While auto lending delinquencies are a worry as unemployment rates skyrocket, Moody's Investor Services said Wednesday the finance arms of GM and Ford are among those that have "adequate liquidity to ride out coronavirus market disruption."
That doesn't mean they won't need to raise more capital by issuing more debt. The captive business model generates liquidity as assets decline, but companies still need to issue debt to support sales.
GM and Ford executives touted the strength of their auto lending arms while announcing first quarter earnings.
Ford Chief Operating Officer Jim Farley said Ford Credit " has been indispensable" during the pandemic, while GM's Suryadevara said GM Financial is "inherently cash generative during a downturn."
GM received a $400 million dividend from GM Financial in the first quarter, while Ford Credit distributed $275 million to its parent company.
Both companies are being monitored for downgrades by S&P and Moody's Investment Services. The investment rating companies also have Fiat Chrysler under review, although it could move up depending on its expected merger with French automaker PSA Group.
Fitch downgraded Ford and GM as well as their financial arms Thursday. GM fell one notch to BBB- from BBB; Ford was lowered to 'BB+' from 'BBB-'. Both downgrades were based on expectations that their credit profiles will remain weak for a prolonged period due to the coronavirus pandemic.
Moody's downgraded Ford from investment-grade to junk status in September, followed by S&P Global Ratings in March, which lowered its credit rating to BB+, one notch below investment grade. GM remains just above junk at Baa3 with Moody's.
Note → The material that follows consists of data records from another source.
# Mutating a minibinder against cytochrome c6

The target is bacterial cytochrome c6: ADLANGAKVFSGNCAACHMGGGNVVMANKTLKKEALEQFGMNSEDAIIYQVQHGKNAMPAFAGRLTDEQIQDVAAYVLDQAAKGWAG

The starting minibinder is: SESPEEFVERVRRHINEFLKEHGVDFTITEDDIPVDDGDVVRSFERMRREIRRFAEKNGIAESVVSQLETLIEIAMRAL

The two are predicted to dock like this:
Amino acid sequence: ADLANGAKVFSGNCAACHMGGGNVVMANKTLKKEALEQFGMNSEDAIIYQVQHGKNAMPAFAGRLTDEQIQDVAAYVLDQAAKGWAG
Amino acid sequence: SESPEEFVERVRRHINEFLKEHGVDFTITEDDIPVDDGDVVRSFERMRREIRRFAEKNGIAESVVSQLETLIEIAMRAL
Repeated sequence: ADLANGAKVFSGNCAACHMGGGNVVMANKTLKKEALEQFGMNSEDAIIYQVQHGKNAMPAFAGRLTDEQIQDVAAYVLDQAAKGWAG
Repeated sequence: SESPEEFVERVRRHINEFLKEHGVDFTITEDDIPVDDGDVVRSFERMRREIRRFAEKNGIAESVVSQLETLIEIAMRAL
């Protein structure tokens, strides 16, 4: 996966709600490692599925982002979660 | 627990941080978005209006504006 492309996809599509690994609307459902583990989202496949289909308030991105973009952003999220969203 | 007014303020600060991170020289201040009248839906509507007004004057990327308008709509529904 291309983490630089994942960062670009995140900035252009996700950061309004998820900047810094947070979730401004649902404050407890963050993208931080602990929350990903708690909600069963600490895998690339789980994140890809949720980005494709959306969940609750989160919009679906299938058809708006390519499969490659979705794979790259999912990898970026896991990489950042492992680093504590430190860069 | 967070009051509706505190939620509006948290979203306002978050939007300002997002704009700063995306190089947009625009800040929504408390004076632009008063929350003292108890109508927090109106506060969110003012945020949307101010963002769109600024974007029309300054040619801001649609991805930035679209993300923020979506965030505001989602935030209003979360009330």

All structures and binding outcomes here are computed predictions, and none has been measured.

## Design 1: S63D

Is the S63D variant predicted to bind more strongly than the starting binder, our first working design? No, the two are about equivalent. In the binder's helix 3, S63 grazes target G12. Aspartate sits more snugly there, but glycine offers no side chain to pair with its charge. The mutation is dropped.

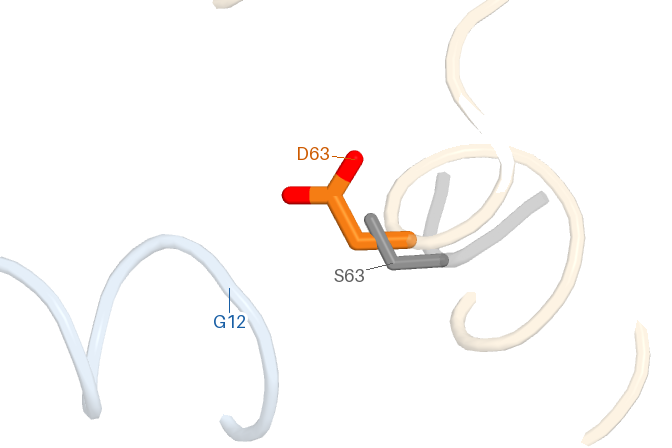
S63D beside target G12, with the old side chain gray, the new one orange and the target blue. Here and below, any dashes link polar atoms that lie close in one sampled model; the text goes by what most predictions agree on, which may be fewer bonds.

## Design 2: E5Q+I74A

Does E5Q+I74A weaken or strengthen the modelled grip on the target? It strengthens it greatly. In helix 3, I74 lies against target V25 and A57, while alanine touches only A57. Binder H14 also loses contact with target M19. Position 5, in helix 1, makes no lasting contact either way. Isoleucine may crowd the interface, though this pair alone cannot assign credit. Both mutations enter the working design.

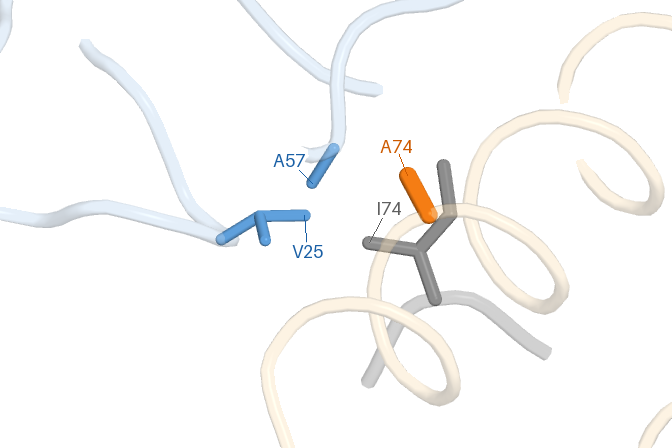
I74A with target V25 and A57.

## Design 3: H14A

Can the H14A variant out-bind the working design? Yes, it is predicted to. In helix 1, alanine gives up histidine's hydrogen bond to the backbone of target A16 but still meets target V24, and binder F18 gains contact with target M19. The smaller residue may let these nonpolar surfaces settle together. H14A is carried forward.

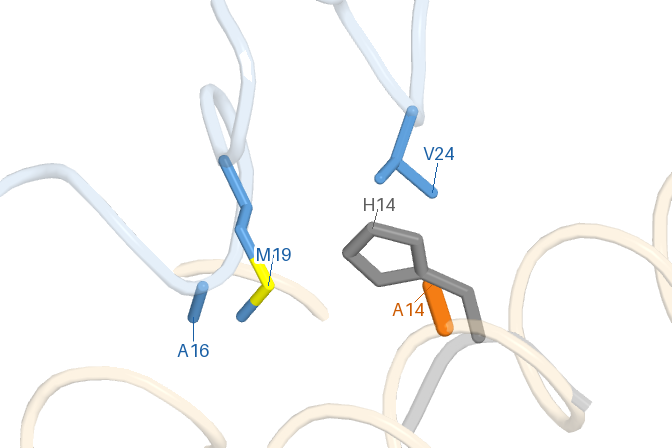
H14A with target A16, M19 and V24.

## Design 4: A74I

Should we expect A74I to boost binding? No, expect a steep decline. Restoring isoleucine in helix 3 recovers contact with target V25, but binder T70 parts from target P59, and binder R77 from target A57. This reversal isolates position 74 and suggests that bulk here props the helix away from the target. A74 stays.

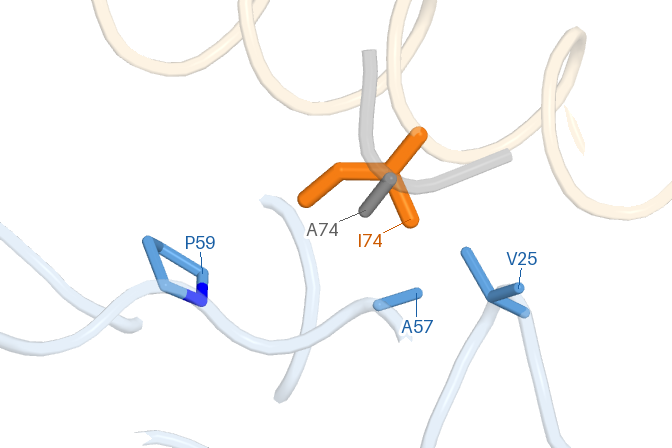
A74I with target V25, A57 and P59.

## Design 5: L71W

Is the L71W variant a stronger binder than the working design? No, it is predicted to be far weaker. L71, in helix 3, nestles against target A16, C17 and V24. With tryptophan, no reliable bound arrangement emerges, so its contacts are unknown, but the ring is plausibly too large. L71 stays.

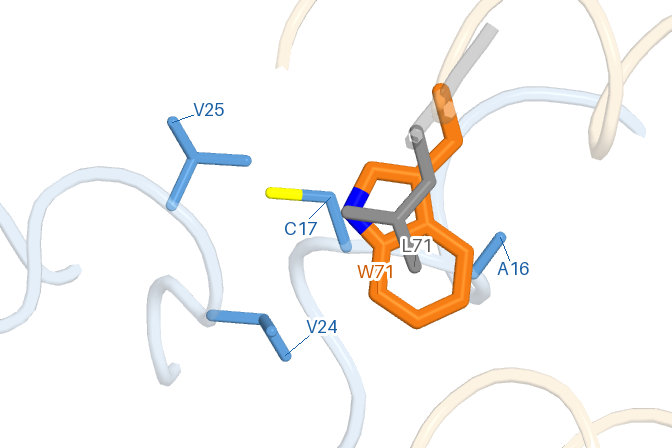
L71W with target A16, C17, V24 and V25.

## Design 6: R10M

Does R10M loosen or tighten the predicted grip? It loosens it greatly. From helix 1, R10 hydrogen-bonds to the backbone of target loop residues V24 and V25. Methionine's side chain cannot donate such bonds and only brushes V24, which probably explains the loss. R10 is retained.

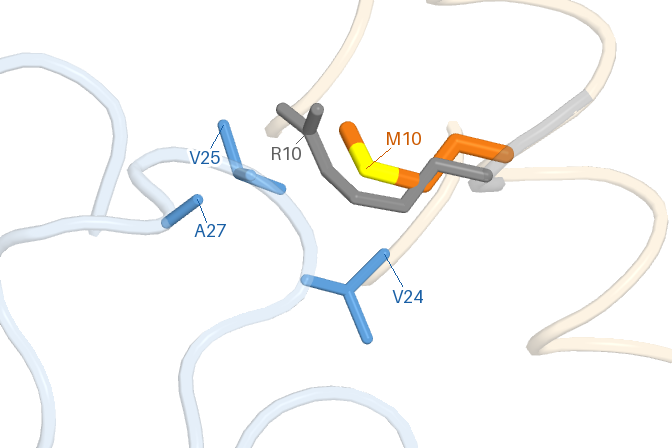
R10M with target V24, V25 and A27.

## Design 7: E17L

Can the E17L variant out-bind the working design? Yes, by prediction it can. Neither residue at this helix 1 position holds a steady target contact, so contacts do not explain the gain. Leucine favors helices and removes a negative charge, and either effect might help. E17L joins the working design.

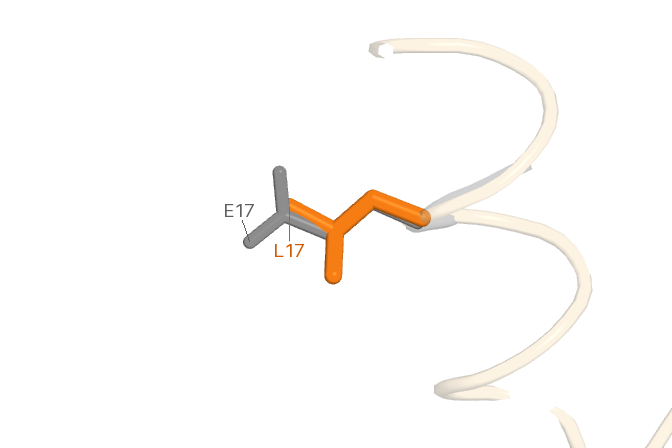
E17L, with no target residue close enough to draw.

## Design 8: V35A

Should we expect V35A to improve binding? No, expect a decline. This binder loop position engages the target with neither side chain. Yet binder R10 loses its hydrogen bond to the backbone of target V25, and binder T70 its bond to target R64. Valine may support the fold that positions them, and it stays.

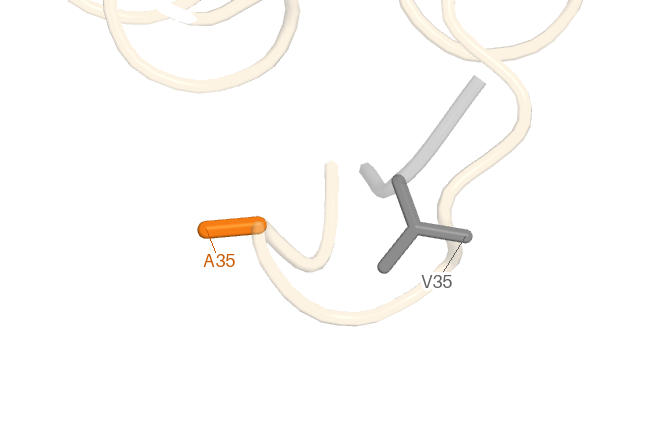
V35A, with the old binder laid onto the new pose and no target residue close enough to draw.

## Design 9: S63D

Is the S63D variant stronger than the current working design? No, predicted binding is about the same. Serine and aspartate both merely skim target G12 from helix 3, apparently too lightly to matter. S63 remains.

Entering this year, Ford's debt, excluding its lending arm, was at $15.3 billion, up $1.2 billion from the previous year. That compares with GM at nearly $14.4 billion in 2019, up $423 million from the prior year.
The financing arms typically carry heavy debt, much like a bank. Ford Credit was at about $140 billion to end last year. GM Financial was at $96.5 billion.
S&P said Ford was "borderline for the investment-grade rating before the Covid-19 outbreak," citing its debt load and lack of competitive position as reasons for the downgrade.
Ford is in the midst of a multiyear $11 billion restructuring plan that kicked off in 2018 and includes spending $7 billion in cash. Ford's Stone said the plan remains "on track," although the coronavirus has all automakers reworking their plans unlike any other crisis.
"I never had a business plan that was called pandemic," Ford CEO and President Jim Hackett told investors on April 28. "I mean that in all sincerity, because we just never imagined the economy turning off. And the other two crises that I was in, we had deep troughs of issues, but this was unique."